Kolumne Weltbilder: Linke Ärgernisse
Intoleranz in Hamburg, Toleranz in Frankfurt: Eine kleine Reise mit Start bei Claude Lanzmann, Zwischenstop im "Club Voltaire" bis hin zum platon'schen Demokratieverständnis.
I n Hamburg verhinderte das antiimperialistische Zentrum B5 mit Gewalt die Vorführung von Claude Lanzmanns 1973 gedrehtem Film "Pourquoi Israel" mit der Begründung, dass es sich um einen zionistischen Propagandafilm handele. Tatsächlich vertritt Lanzmann in seinem Dokumentarfilm die These, dass der Sinn der zionistischen Staatsgründung erst durch den Holocaust seine volle Rechtfertigung erhalten habe. Man muss dieser These nicht zustimmen; indes, einen Film zu verhindern, der dies zu belegen versucht, ist nicht nur illiberal, sondern schlicht antisemitisch.

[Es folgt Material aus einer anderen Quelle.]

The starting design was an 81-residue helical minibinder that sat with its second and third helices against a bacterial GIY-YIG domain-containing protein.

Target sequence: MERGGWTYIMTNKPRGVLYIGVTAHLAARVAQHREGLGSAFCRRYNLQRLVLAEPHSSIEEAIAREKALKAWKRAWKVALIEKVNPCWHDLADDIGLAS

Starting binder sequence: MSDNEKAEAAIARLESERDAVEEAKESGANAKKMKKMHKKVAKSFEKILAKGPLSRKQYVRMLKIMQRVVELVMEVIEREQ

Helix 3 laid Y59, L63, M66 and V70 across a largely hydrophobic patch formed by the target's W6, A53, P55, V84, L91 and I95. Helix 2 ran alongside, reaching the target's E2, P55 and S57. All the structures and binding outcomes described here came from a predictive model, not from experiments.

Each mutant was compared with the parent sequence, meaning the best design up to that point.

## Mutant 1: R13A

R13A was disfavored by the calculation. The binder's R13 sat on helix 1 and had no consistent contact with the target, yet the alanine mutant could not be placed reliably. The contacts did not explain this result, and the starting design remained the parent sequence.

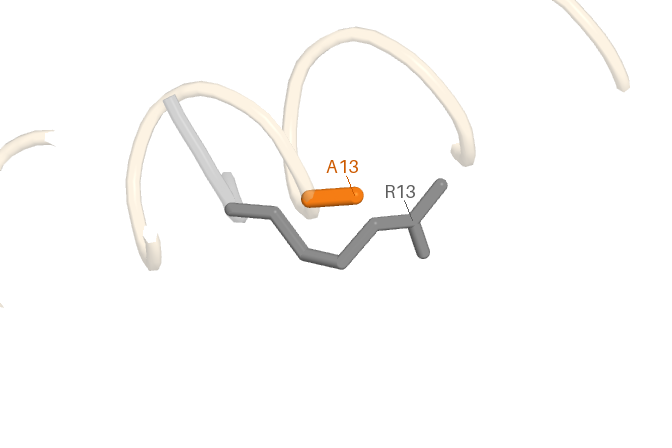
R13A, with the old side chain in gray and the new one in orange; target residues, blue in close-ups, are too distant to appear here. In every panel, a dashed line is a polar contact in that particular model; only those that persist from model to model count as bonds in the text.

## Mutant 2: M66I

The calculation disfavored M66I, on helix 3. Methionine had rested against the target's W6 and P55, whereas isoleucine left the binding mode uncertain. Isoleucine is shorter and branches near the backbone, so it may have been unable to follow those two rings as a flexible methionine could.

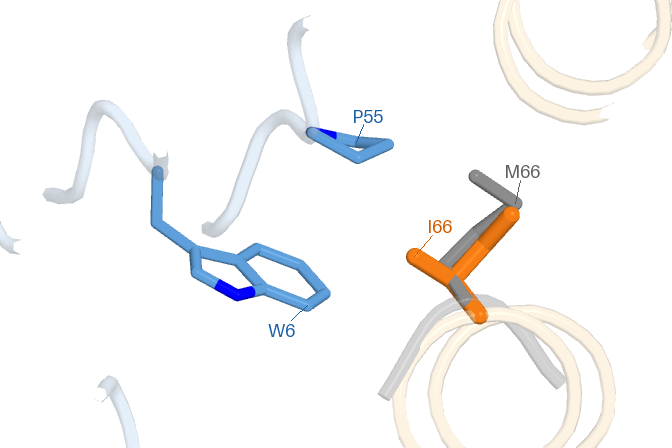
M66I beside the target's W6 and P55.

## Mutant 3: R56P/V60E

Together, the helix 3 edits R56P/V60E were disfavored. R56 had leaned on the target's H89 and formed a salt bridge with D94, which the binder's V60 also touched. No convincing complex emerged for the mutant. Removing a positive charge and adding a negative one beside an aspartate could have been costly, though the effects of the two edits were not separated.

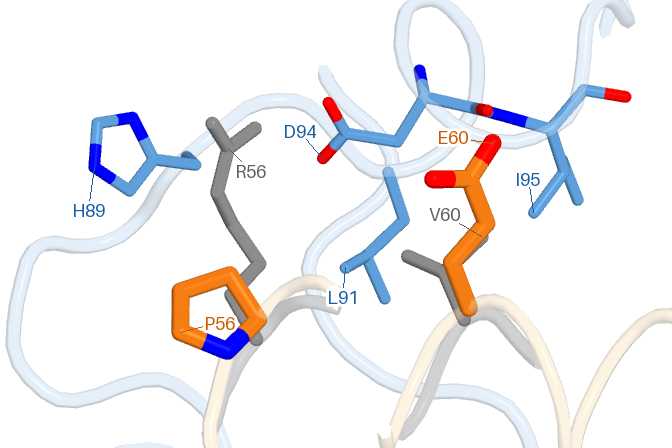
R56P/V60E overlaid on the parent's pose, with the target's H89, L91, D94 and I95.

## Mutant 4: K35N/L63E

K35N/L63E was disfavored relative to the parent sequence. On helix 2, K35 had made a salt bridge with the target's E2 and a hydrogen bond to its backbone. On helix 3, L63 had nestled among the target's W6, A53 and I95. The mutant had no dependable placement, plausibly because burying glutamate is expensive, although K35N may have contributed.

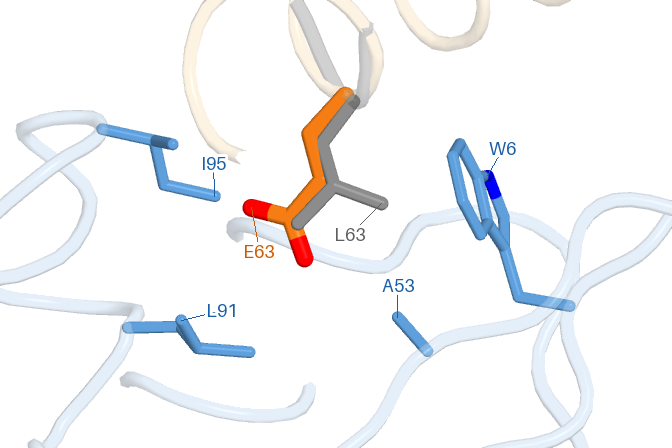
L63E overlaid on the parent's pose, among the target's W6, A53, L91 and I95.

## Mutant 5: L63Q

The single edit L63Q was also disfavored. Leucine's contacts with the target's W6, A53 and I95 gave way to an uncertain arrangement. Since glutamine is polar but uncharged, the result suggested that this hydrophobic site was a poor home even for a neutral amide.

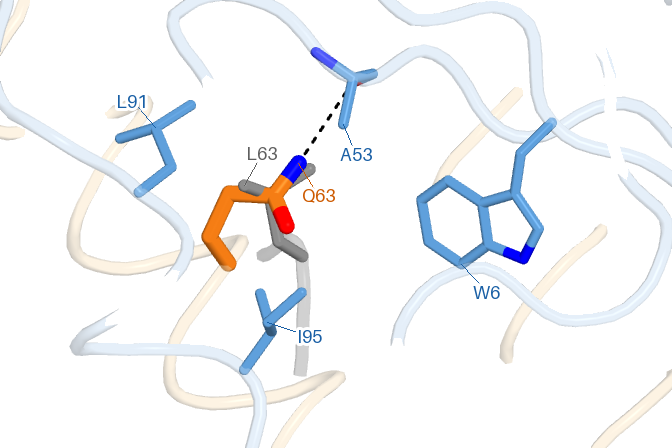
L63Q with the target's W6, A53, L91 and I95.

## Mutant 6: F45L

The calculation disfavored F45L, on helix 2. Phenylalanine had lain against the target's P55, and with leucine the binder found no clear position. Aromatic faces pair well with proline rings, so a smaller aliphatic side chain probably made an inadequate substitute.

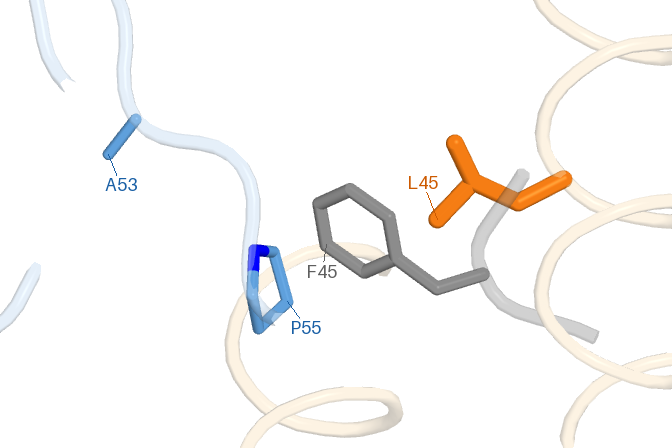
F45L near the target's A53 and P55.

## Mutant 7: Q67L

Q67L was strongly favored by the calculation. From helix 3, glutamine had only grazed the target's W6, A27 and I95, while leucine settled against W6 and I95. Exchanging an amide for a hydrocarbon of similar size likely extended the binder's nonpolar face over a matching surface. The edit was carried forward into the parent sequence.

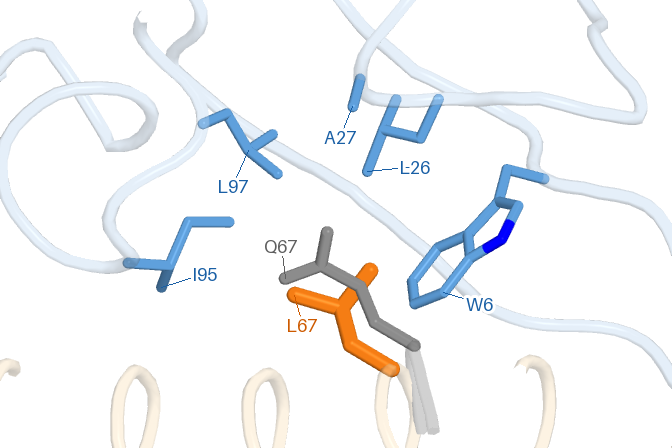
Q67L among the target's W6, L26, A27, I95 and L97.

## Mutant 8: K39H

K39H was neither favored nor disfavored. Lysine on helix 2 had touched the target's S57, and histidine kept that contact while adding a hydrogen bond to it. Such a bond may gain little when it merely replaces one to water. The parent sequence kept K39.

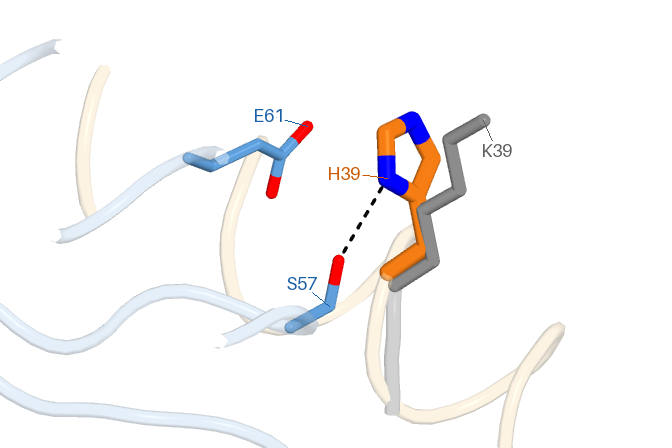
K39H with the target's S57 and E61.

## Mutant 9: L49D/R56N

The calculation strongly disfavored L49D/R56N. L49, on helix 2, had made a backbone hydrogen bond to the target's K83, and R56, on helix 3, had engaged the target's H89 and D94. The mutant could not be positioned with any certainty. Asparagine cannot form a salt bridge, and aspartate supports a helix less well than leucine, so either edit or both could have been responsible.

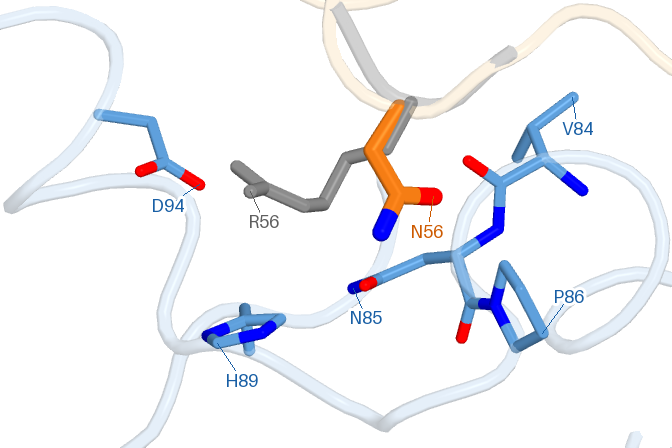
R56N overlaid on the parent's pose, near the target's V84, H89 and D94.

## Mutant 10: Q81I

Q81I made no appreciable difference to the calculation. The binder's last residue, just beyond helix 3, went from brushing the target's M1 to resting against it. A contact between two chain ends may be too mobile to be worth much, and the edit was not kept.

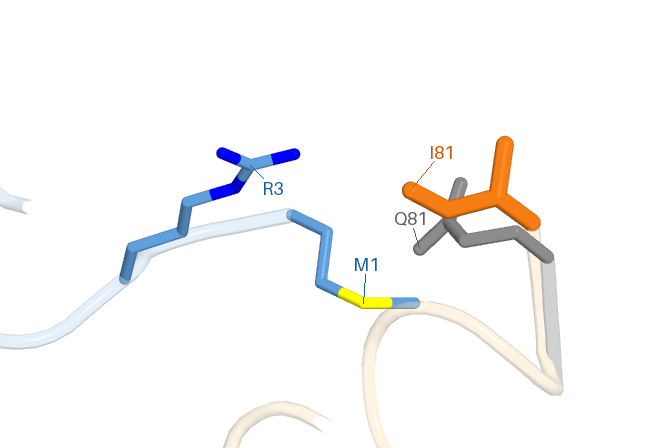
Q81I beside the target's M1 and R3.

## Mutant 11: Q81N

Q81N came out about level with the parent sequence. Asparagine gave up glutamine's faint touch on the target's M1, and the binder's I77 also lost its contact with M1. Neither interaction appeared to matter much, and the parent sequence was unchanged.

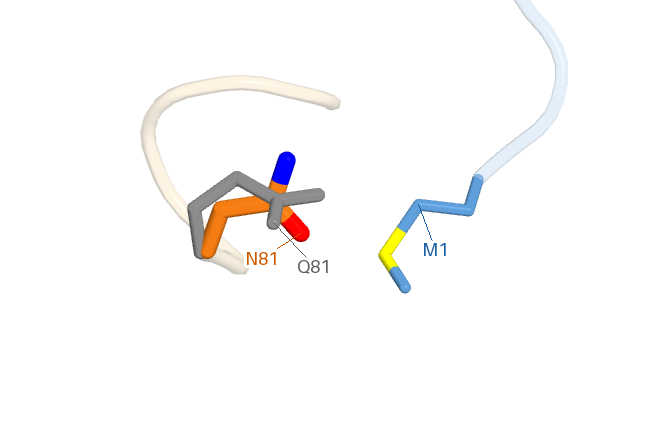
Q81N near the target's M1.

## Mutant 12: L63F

Intoleranz in Hamburg, Toleranz in Frankfurt. Der Club Voltaire in der Frankfurter Hochstraße, eines der ältesten Foren der sozialistischen Linken, hat vor kurzem seinen Ruf verspielt, als er der Kölner Gruppe "Arbeiterfotografie" einen Auftritt ermöglichte. Antideutsche Aktivisten störten die Veranstaltung, es kam zu gewaltsamen Auseinandersetzungen, später trat der Vorsitzende des Programmausschusses zurück.
Dazu muss man wissen, dass sich die in Köln ansässige Gruppe "Arbeiterfotografie" einem paranoiden Weltbild verpflichtet sieht, weshalb sie etwa behauptet, dass Jörg Haider ein aufrechter Antimperialist gewesen und daher vom israelischen Geheimdienst umgebracht worden sei.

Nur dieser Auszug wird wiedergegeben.